There is no sure-fire way to diagnose Ankylosing Spondylitis like how you would diagnose a broken bone with an x-ray, or how you would diagnose high blood pressure with a sphygmomanometer. However, we can use a combination of case history taking, blood tests, and imaging to make an informed decision quite confidently. If anything, it is actually often missed, particularly at the early stages.
So what do we look for? Well, the signs and symptoms outlined above essentially. There have been tools developed to fasttrack patients with potential Axial Spondyloarthritis to see a rheumatologist (a doctor that deals with inflammatory/autoimmune problems), such as the SPADE tool, which is mainly used by first contact health care practitioners like osteopaths, GPs, or physiotherapists. Looking for clues during the case history, physical examination, and blood tests are the key to reaching a diagnosis.

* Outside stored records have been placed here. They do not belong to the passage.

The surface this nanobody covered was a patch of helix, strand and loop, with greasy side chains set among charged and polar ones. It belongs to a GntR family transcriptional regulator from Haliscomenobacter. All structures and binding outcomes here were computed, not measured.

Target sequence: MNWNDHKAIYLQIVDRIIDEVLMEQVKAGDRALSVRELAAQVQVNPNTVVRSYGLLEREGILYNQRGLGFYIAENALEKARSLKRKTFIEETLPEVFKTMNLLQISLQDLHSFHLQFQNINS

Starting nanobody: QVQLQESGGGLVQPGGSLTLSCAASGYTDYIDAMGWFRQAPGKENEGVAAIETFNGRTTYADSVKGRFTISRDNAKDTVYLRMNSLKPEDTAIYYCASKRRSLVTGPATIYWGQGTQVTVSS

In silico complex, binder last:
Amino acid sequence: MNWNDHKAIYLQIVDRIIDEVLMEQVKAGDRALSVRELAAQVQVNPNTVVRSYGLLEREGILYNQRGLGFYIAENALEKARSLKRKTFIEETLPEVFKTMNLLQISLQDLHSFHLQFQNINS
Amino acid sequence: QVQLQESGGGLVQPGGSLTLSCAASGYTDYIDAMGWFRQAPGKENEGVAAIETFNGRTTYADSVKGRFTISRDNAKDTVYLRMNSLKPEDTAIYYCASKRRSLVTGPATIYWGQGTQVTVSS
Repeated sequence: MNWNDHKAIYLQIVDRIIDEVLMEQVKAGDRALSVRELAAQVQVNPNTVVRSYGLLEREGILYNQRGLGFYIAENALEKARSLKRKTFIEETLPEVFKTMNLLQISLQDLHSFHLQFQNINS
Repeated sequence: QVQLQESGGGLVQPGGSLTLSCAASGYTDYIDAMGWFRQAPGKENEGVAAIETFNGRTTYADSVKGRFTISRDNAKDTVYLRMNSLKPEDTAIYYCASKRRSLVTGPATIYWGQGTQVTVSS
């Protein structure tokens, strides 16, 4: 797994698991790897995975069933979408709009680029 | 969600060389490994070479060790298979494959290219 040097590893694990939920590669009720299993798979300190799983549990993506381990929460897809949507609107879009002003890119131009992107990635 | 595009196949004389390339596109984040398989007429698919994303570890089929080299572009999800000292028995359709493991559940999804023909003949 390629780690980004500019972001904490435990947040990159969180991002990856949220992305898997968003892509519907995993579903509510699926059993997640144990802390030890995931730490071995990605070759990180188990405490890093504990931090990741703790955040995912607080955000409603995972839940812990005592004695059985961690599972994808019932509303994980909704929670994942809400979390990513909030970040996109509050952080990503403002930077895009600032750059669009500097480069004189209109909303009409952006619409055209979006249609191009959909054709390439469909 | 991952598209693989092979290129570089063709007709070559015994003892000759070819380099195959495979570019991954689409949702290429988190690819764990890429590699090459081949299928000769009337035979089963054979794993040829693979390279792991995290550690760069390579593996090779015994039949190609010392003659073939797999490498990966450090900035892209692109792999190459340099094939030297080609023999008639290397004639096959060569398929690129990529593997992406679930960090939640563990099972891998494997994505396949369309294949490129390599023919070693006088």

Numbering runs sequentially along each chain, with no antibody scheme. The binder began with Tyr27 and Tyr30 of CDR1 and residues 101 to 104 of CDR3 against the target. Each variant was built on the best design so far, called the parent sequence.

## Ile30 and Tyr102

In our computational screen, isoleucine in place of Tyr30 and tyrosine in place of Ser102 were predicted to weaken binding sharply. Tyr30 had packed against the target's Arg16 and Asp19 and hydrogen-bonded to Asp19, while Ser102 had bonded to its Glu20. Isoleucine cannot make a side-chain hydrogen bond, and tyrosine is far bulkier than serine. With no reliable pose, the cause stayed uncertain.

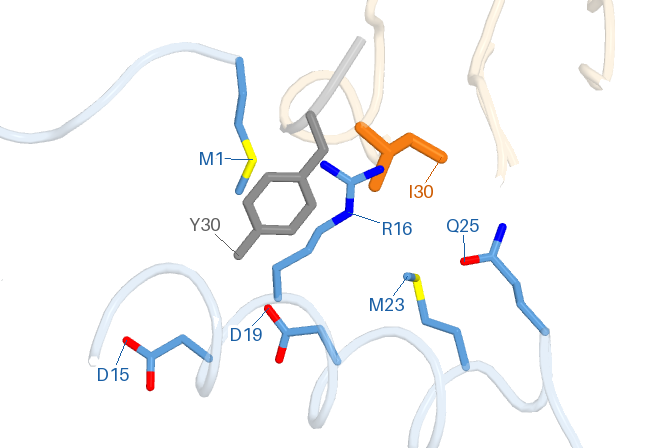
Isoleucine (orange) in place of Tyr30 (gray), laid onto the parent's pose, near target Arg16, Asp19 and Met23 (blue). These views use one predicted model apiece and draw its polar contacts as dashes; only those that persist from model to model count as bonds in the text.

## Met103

One of the known patterns of Ankylosing Spondylitis is that it tends to develop in men more often than women, around 2.5 times more likely. However, do you remember there’s another subgroup called non-radiographic axial spondyloarthritis? Well for those who don’t have late-stage imaging changes such as the “bamboo spine” or “dagger spine”, the prevalence of non-axial spondyloarthritis is actually about the same between men and women. This can suggest there’s a lot of females with non-radiographic axial spondyloarthritis who may not be aware of it.